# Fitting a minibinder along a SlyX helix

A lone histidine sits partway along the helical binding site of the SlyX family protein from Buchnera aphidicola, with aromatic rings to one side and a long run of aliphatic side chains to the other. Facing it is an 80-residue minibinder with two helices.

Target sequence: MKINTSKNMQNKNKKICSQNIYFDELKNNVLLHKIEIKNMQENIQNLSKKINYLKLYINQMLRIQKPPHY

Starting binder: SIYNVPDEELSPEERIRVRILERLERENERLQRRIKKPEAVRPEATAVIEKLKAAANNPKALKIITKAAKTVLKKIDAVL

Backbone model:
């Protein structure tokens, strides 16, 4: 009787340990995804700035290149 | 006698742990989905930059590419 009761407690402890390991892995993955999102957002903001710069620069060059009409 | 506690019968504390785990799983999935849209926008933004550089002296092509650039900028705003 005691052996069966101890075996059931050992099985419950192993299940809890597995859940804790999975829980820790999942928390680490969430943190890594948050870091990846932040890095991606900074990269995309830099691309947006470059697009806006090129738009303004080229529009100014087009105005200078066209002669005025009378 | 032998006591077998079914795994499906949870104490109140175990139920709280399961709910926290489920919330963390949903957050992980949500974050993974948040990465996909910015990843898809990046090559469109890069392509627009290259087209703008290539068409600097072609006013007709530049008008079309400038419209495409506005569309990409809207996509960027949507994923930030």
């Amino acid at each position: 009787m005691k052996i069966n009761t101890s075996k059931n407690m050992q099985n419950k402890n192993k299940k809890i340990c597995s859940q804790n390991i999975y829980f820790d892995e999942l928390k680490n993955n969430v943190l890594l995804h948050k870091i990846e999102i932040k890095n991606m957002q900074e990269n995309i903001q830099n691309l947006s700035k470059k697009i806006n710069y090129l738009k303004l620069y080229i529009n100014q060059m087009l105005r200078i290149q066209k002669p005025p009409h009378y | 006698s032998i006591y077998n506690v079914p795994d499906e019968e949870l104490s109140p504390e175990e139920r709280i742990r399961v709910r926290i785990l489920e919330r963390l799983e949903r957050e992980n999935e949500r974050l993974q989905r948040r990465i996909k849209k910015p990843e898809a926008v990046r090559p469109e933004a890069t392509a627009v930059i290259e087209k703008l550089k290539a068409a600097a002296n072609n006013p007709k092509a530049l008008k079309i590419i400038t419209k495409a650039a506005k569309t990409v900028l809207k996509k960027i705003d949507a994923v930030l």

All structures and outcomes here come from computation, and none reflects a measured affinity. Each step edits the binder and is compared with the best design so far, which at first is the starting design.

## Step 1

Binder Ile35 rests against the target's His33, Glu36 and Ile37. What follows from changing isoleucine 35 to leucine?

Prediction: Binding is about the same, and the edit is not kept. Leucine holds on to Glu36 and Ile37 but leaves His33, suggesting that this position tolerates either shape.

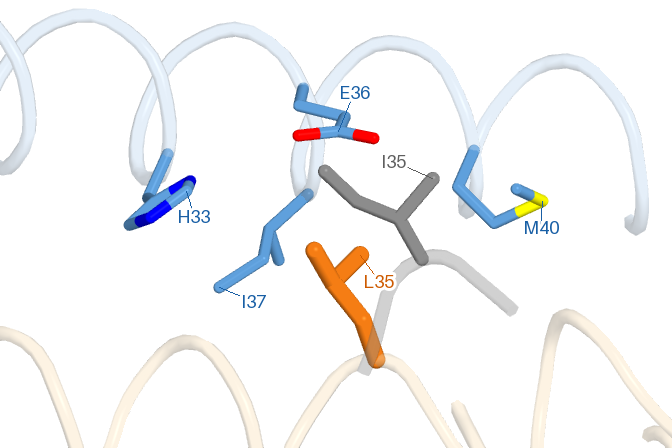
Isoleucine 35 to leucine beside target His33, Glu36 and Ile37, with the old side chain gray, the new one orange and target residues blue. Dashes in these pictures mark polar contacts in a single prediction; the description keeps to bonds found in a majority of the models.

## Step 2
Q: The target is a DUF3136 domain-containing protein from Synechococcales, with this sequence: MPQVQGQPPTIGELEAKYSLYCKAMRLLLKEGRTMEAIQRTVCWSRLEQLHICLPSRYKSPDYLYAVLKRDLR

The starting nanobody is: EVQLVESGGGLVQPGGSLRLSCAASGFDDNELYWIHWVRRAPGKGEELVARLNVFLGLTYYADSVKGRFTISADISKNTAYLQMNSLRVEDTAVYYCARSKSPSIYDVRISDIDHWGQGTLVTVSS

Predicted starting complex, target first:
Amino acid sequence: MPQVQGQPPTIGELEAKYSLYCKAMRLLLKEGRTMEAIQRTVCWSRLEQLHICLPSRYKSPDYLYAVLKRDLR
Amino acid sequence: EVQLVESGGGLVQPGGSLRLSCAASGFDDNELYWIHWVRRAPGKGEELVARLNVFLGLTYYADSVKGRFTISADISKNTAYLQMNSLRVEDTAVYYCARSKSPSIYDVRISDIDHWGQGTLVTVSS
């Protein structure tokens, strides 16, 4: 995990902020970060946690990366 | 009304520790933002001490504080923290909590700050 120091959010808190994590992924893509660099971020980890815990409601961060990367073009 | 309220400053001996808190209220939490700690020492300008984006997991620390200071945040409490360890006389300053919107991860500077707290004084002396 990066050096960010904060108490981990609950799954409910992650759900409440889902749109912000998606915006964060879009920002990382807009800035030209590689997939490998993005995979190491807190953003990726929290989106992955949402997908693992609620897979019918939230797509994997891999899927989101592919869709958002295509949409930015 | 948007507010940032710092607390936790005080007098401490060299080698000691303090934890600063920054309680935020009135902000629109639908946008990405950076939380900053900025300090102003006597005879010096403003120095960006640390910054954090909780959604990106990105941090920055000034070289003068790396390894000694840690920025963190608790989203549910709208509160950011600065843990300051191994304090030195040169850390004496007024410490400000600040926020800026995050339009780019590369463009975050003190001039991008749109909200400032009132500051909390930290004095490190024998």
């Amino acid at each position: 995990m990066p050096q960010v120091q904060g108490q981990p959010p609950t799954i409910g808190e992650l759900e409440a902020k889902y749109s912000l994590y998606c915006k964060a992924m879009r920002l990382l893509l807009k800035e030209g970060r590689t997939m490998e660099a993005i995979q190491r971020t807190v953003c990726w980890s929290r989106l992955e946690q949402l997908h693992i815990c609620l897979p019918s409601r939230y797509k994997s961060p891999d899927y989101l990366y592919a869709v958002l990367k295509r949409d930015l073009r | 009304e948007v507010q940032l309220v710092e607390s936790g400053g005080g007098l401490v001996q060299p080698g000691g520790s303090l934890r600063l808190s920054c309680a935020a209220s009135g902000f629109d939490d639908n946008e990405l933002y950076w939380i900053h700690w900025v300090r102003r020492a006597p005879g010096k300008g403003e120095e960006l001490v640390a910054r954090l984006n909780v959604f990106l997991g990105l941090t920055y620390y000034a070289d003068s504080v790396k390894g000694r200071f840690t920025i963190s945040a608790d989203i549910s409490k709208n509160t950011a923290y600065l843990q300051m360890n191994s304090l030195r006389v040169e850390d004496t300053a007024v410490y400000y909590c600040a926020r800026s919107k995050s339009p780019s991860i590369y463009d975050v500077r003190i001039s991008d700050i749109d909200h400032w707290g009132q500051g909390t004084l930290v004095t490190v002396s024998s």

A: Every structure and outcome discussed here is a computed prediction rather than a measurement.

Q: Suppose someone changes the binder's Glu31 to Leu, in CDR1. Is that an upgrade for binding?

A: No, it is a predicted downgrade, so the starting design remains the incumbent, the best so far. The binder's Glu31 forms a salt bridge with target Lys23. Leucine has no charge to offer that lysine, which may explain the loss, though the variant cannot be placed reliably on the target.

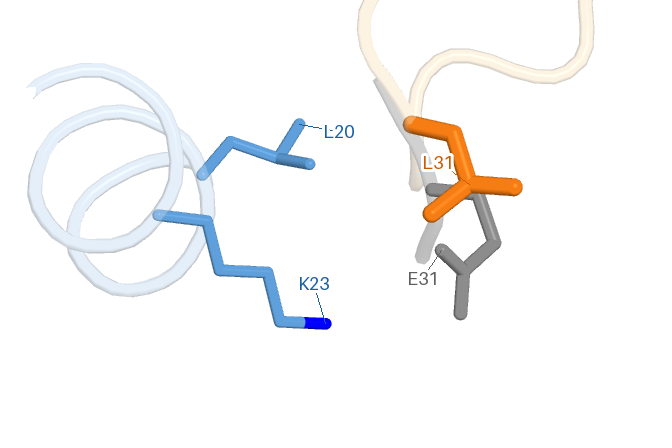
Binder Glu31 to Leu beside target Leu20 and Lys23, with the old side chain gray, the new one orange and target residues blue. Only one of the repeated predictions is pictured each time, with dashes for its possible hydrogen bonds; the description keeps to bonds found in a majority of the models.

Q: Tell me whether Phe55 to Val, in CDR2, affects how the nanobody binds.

• **Instructions for the task**:
The answer is the complete set of records, copied exactly, with pictures omitted.

• **Answer box**:
# Fitting a minibinder along a SlyX helix

A lone histidine sits partway along the helical binding site of the SlyX family protein from Buchnera aphidicola, with aromatic rings to one side and a long run of aliphatic side chains to the other. Facing it is an 80-residue minibinder with two helices.

Target sequence: MKINTSKNMQNKNKKICSQNIYFDELKNNVLLHKIEIKNMQENIQNLSKKINYLKLYINQMLRIQKPPHY

Starting binder: SIYNVPDEELSPEERIRVRILERLERENERLQRRIKKPEAVRPEATAVIEKLKAAANNPKALKIITKAAKTVLKKIDAVL

Backbone model:
């Protein structure tokens, strides 16, 4: 009787340990995804700035290149 | 006698742990989905930059590419 009761407690402890390991892995993955999102957002903001710069620069060059009409 | 506690019968504390785990799983999935849209926008933004550089002296092509650039900028705003 005691052996069966101890075996059931050992099985419950192993299940809890597995859940804790999975829980820790999942928390680490969430943190890594948050870091990846932040890095991606900074990269995309830099691309947006470059697009806006090129738009303004080229529009100014087009105005200078066209002669005025009378 | 032998006591077998079914795994499906949870104490109140175990139920709280399961709910926290489920919330963390949903957050992980949500974050993974948040990465996909910015990843898809990046090559469109890069392509627009290259087209703008290539068409600097072609006013007709530049008008079309400038419209495409506005569309990409809207996509960027949507994923930030």
């Amino acid at each position: 009787m005691k052996i069966n009761t101890s075996k059931n407690m050992q099985n419950k402890n192993k299940k809890i340990c597995s859940q804790n390991i999975y829980f820790d892995e999942l928390k680490n993955n969430v943190l890594l995804h948050k870091i990846e999102i932040k890095n991606m957002q900074e990269n995309i903001q830099n691309l947006s700035k470059k697009i806006n710069y090129l738009k303004l620069y080229i529009n100014q060059m087009l105005r200078i290149q066209k002669p005025p009409h009378y | 006698s032998i006591y077998n506690v079914p795994d499906e019968e949870l104490s109140p504390e175990e139920r709280i742990r399961v709910r926290i785990l489920e919330r963390l799983e949903r957050e992980n999935e949500r974050l993974q989905r948040r990465i996909k849209k910015p990843e898809a926008v990046r090559p469109e933004a890069t392509a627009v930059i290259e087209k703008l550089k290539a068409a600097a002296n072609n006013p007709k092509a530049l008008k079309i590419i400038t419209k495409a650039a506005k569309t990409v900028l809207k996509k960027i705003d949507a994923v930030l």

All structures and outcomes here come from computation, and none reflects a measured affinity. Each step edits the binder and is compared with the best design so far, which at first is the starting design.

## Step 1

Binder Ile35 rests against the target's His33, Glu36 and Ile37. What follows from changing isoleucine 35 to leucine?

Prediction: Binding is about the same, and the edit is not kept. Leucine holds on to Glu36 and Ile37 but leaves His33, suggesting that this position tolerates either shape.

Isoleucine 35 to leucine beside target His33, Glu36 and Ile37, with the old side chain gray, the new one orange and target residues blue. Dashes in these pictures mark polar contacts in a single prediction; the description keeps to bonds found in a majority of the models.

## Step 2
Q: The target is a DUF3136 domain-containing protein from Synechococcales, with this sequence: MPQVQGQPPTIGELEAKYSLYCKAMRLLLKEGRTMEAIQRTVCWSRLEQLHICLPSRYKSPDYLYAVLKRDLR

The starting nanobody is: EVQLVESGGGLVQPGGSLRLSCAASGFDDNELYWIHWVRRAPGKGEELVARLNVFLGLTYYADSVKGRFTISADISKNTAYLQMNSLRVEDTAVYYCARSKSPSIYDVRISDIDHWGQGTLVTVSS

Predicted starting complex, target first:
Amino acid sequence: MPQVQGQPPTIGELEAKYSLYCKAMRLLLKEGRTMEAIQRTVCWSRLEQLHICLPSRYKSPDYLYAVLKRDLR
Amino acid sequence: EVQLVESGGGLVQPGGSLRLSCAASGFDDNELYWIHWVRRAPGKGEELVARLNVFLGLTYYADSVKGRFTISADISKNTAYLQMNSLRVEDTAVYYCARSKSPSIYDVRISDIDHWGQGTLVTVSS
């Protein structure tokens, strides 16, 4: 995990902020970060946690990366 | 009304520790933002001490504080923290909590700050 120091959010808190994590992924893509660099971020980890815990409601961060990367073009 | 309220400053001996808190209220939490700690020492300008984006997991620390200071945040409490360890006389300053919107991860500077707290004084002396 990066050096960010904060108490981990609950799954409910992650759900409440889902749109912000998606915006964060879009920002990382807009800035030209590689997939490998993005995979190491807190953003990726929290989106992955949402997908693992609620897979019918939230797509994997891999899927989101592919869709958002295509949409930015 | 948007507010940032710092607390936790005080007098401490060299080698000691303090934890600063920054309680935020009135902000629109639908946008990405950076939380900053900025300090102003006597005879010096403003120095960006640390910054954090909780959604990106990105941090920055000034070289003068790396390894000694840690920025963190608790989203549910709208509160950011600065843990300051191994304090030195040169850390004496007024410490400000600040926020800026995050339009780019590369463009975050003190001039991008749109909200400032009132500051909390930290004095490190024998």
């Amino acid at each position: 995990m990066p050096q960010v120091q904060g108490q981990p959010p609950t799954i409910g808190e992650l759900e409440a902020k889902y749109s912000l994590y998606c915006k964060a992924m879009r920002l990382l893509l807009k800035e030209g970060r590689t997939m490998e660099a993005i995979q190491r971020t807190v953003c990726w980890s929290r989106l992955e946690q949402l997908h693992i815990c609620l897979p019918s409601r939230y797509k994997s961060p891999d899927y989101l990366y592919a869709v958002l990367k295509r949409d930015l073009r | 009304e948007v507010q940032l309220v710092e607390s936790g400053g005080g007098l401490v001996q060299p080698g000691g520790s303090l934890r600063l808190s920054c309680a935020a209220s009135g902000f629109d939490d639908n946008e990405l933002y950076w939380i900053h700690w900025v300090r102003r020492a006597p005879g010096k300008g403003e120095e960006l001490v640390a910054r954090l984006n909780v959604f990106l997991g990105l941090t920055y620390y000034a070289d003068s504080v790396k390894g000694r200071f840690t920025i963190s945040a608790d989203i549910s409490k709208n509160t950011a923290y600065l843990q300051m360890n191994s304090l030195r006389v040169e850390d004496t300053a007024v410490y400000y909590c600040a926020r800026s919107k995050s339009p780019s991860i590369y463009d975050v500077r003190i001039s991008d700050i749109d909200h400032w707290g009132q500051g909390t004084l930290v004095t490190v002396s024998s």

A: Every structure and outcome discussed here is a computed prediction rather than a measurement.

Q: Suppose someone changes the binder's Glu31 to Leu, in CDR1. Is that an upgrade for binding?

A: No, it is a predicted downgrade, so the starting design remains the incumbent, the best so far. The binder's Glu31 forms a salt bridge with target Lys23. Leucine has no charge to offer that lysine, which may explain the loss, though the variant cannot be placed reliably on the target.

Binder Glu31 to Leu beside target Leu20 and Lys23, with the old side chain gray, the new one orange and target residues blue. Only one of the repeated predictions is pictured each time, with dashes for its possible hydrogen bonds; the description keeps to bonds found in a majority of the models.

Q: Tell me whether Phe55 to Val, in CDR2, affects how the nanobody binds.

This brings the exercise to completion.